The Starvations
Sat July 30, Easy Street Records (Queen Anne),
3 pm, free.

THE MAUDLIN MINDS of this L.A. band may imagine life as one long sowing of the grapes of wrath, but that mentality never swallows up their hearts. Like their closest spiritual kin, the Pogues, this band turns tales of drunks, poverty, shady women, and suicide into bawdy stein hoists. Since their 1998 inception, they've been one of the most maddeningly underappreciated acts on the indie map, partially due to the fact they've had trouble securing a consistent lineup. The current crew is fantastic, though, as is their third and latest CD, Gravity's a Bitch (GSL).
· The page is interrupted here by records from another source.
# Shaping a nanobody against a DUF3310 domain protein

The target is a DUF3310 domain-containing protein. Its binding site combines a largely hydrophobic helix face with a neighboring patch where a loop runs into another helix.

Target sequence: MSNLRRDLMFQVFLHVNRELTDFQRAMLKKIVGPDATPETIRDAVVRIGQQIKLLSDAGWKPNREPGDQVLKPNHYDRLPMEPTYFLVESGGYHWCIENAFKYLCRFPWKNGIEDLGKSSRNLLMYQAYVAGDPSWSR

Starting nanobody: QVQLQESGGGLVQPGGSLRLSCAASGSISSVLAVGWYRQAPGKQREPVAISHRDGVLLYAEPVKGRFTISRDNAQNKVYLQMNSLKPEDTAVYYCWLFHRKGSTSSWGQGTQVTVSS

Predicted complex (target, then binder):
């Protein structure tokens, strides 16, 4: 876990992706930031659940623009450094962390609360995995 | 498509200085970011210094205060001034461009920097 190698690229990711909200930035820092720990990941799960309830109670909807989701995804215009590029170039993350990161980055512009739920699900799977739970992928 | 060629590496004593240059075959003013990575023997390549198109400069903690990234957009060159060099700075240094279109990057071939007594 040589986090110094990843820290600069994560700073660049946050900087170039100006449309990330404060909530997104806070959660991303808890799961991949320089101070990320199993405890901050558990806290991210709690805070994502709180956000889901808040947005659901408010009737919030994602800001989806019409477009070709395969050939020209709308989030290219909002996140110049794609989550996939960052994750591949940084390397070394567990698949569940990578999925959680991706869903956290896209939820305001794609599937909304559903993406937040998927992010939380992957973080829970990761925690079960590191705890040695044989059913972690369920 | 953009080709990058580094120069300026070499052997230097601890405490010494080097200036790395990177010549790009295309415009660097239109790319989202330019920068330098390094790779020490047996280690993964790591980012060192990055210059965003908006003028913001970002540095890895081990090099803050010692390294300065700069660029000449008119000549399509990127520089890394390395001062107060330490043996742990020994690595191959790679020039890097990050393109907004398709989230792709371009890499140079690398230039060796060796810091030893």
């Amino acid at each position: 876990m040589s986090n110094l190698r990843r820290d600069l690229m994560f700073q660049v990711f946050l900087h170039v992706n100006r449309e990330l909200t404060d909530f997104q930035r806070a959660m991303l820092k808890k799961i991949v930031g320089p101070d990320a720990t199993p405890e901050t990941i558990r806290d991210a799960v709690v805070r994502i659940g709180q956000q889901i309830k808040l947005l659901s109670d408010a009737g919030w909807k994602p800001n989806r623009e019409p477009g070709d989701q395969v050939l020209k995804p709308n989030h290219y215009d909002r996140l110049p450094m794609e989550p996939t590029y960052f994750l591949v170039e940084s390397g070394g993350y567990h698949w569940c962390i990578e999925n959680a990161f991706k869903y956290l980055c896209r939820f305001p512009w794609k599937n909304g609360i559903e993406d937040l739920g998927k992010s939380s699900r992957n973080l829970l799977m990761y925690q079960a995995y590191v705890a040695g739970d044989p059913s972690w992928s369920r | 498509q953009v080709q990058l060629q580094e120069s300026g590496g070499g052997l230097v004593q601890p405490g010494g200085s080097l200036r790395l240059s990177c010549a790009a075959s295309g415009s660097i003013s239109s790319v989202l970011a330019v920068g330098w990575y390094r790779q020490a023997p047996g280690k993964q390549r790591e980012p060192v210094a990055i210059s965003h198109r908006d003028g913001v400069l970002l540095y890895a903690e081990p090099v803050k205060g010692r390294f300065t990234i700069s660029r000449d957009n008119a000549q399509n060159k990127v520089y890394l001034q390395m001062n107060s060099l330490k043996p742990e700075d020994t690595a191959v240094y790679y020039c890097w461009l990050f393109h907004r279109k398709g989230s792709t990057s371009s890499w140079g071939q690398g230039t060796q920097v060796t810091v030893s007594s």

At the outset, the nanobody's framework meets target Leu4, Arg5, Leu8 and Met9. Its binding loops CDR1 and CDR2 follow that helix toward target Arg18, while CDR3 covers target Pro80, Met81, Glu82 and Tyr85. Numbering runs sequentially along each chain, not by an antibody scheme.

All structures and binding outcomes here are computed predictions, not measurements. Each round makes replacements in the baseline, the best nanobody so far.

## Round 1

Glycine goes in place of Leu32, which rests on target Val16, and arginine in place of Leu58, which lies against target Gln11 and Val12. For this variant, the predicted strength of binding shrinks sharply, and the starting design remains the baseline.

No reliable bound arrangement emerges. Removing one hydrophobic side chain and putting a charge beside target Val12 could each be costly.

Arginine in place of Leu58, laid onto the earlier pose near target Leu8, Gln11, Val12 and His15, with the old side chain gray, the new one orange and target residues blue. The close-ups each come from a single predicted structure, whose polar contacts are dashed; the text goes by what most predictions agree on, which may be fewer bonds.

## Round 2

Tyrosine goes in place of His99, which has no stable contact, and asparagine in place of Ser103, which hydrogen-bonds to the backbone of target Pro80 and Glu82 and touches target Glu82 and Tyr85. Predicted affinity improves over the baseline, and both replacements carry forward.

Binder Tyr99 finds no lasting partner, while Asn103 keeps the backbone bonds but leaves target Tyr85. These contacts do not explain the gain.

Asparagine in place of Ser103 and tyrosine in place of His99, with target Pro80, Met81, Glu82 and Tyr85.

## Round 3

The slashing greaser anthems "Where Was I?," "Nightshade Sweats," and "Lost at Sea" move with a ragged rockabilly rush, perfected on "One Way to Remind" that surges like a creaky Clash. And considering singer Gabriel Hart's scraggly, gut-wrenching vocals and impressive link of pissed punk and macabre bard, the songs never succumb to mope. They deliver a ravishing gothic ballad ("Purgatory") and more wanderings into gloomy thicket ("Dare to Forget," "This Poison"). But it all goes by too fast—11 songs in 26 minutes—never getting sufficiently lost in those spookier moments, leaving Gravity feeling like a fine stopgap instead of the giant leap they made from the first to second CD. More disappointing is word that this lineup—featuring accordion, piano, harmonica, and other accoutrements not usually used in most "garage" bands—will soon dissolve if history again repeats itself. So brother, can you spare a dime?